The recent remake Charlie & The Chocolate Factory is an enjoyable movie. I don't think any remake can recreate the Wonka world that starred Gene Wilder playing Willy. Tim Burton cast Johnny Depp as Willy Wonka, and did a quirky-great job with the 2005 version - it just wasn't scrumdiddlyumptious.
When Willy Wonka & The Chocolate Factory (1971) was released, I had no idea what it was about. I clearly remember a hot Sunday morning packed into the family station-wagon. We were heading to a church in which dad was going to preach. Dad did a lot of lay-speaking in those days, filling in for vacationing pastors. Most of these preachers who were vacationing always seemed to pastor out of the way churches in the country. I can't count how many Sunday's we spent driving to and from churches I'd never been to before. Usually these churches were small white country churches with a cemetery around back. There were so many trips like these, but I particularly remember this one because all the kids were talking about this movie about Willy Wonka.

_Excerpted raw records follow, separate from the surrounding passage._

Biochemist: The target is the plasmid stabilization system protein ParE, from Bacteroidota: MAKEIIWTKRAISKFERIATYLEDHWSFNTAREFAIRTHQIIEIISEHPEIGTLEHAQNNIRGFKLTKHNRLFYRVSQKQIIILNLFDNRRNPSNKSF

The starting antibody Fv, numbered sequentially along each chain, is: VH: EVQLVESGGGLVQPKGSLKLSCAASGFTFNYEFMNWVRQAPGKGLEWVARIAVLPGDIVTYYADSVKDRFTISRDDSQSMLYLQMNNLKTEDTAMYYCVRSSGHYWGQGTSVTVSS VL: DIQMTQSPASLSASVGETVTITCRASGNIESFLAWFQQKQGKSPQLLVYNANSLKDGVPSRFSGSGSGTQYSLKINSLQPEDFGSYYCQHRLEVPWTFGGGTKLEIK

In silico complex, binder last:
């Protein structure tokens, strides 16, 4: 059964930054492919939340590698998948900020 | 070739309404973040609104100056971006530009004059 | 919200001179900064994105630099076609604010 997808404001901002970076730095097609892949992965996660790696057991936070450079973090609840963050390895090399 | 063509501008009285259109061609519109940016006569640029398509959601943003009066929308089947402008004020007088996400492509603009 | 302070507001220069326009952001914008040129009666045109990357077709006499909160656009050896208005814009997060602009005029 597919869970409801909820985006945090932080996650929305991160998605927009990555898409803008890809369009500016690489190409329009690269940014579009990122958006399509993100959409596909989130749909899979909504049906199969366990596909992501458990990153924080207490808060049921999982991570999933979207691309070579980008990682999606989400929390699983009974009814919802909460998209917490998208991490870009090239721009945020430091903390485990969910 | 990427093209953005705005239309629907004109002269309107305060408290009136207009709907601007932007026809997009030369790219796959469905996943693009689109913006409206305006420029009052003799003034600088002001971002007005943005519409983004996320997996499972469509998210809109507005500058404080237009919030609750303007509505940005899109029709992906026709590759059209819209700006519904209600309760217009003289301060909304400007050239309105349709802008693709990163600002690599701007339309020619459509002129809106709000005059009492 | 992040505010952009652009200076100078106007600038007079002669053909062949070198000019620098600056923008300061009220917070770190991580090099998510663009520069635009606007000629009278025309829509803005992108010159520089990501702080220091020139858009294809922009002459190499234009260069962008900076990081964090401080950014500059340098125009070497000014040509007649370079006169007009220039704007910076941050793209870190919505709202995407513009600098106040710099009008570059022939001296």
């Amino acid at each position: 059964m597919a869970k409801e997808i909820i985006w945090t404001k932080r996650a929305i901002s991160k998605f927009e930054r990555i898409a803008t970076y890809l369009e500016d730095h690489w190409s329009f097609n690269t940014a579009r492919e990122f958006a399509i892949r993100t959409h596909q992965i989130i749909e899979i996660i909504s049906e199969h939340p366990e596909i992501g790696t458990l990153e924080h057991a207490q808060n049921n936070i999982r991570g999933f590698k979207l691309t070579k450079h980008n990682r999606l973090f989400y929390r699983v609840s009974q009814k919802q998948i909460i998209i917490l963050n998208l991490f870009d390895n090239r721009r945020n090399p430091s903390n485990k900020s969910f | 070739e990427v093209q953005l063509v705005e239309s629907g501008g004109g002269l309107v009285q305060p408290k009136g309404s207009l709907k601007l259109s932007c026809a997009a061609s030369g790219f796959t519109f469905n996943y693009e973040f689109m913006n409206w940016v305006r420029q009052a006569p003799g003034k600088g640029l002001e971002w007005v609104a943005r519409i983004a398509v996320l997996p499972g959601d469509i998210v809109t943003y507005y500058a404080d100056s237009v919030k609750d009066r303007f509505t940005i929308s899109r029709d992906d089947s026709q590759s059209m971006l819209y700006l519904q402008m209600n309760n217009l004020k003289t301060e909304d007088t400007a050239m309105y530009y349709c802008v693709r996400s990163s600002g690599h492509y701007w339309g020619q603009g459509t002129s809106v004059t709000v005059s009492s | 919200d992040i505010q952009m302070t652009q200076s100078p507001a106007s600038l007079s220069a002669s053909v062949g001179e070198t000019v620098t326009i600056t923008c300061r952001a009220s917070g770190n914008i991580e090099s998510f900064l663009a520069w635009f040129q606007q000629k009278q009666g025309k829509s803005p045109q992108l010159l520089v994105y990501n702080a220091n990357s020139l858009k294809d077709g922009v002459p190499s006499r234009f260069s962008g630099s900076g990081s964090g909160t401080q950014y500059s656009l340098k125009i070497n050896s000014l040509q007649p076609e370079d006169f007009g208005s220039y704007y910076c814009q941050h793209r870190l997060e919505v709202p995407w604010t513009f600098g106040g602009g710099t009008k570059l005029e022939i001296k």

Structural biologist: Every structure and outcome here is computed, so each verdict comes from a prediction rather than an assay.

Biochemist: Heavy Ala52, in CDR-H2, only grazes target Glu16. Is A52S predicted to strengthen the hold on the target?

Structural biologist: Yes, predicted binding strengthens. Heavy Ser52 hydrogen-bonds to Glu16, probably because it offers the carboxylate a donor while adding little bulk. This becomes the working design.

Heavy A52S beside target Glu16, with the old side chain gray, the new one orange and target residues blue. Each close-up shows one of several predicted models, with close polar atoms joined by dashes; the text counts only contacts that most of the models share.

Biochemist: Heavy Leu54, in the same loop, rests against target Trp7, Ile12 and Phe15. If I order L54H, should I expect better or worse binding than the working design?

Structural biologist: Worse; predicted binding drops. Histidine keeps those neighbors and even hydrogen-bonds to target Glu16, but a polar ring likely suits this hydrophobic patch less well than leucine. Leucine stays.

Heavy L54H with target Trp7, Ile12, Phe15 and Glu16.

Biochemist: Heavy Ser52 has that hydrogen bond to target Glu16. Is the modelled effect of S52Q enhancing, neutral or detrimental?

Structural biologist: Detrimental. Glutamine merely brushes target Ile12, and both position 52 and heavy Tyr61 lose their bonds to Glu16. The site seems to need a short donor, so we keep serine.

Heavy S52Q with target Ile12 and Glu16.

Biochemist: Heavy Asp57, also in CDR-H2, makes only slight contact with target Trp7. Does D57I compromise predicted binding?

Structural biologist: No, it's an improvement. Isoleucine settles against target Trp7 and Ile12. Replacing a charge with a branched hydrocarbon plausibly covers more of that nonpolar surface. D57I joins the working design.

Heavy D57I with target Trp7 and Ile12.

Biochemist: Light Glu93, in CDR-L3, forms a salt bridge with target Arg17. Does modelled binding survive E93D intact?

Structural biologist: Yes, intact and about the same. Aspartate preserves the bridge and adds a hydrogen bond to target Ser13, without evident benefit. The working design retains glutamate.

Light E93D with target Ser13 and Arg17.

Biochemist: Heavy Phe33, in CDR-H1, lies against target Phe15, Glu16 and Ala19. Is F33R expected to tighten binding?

Most of the preaching trips were long drives. On this very trip I remember dad pulling the station-wagon into a small filling-station for a pit stop. When we went into the building, I noticed a rack of a large selection of Willy Wonka candy. I thought to myself "So this Willy Wonka Chocolate Factory is real?" Having candy on the shelf somehow, to my young mind, seemed to validate that there really was a Willie Wonka somewhere out there.
So it was the first time I had ever heard of Willy Wonka. Every time I think of that movie, I think of that long Sunday drive, a long time ago, through the Alabama countryside with my family.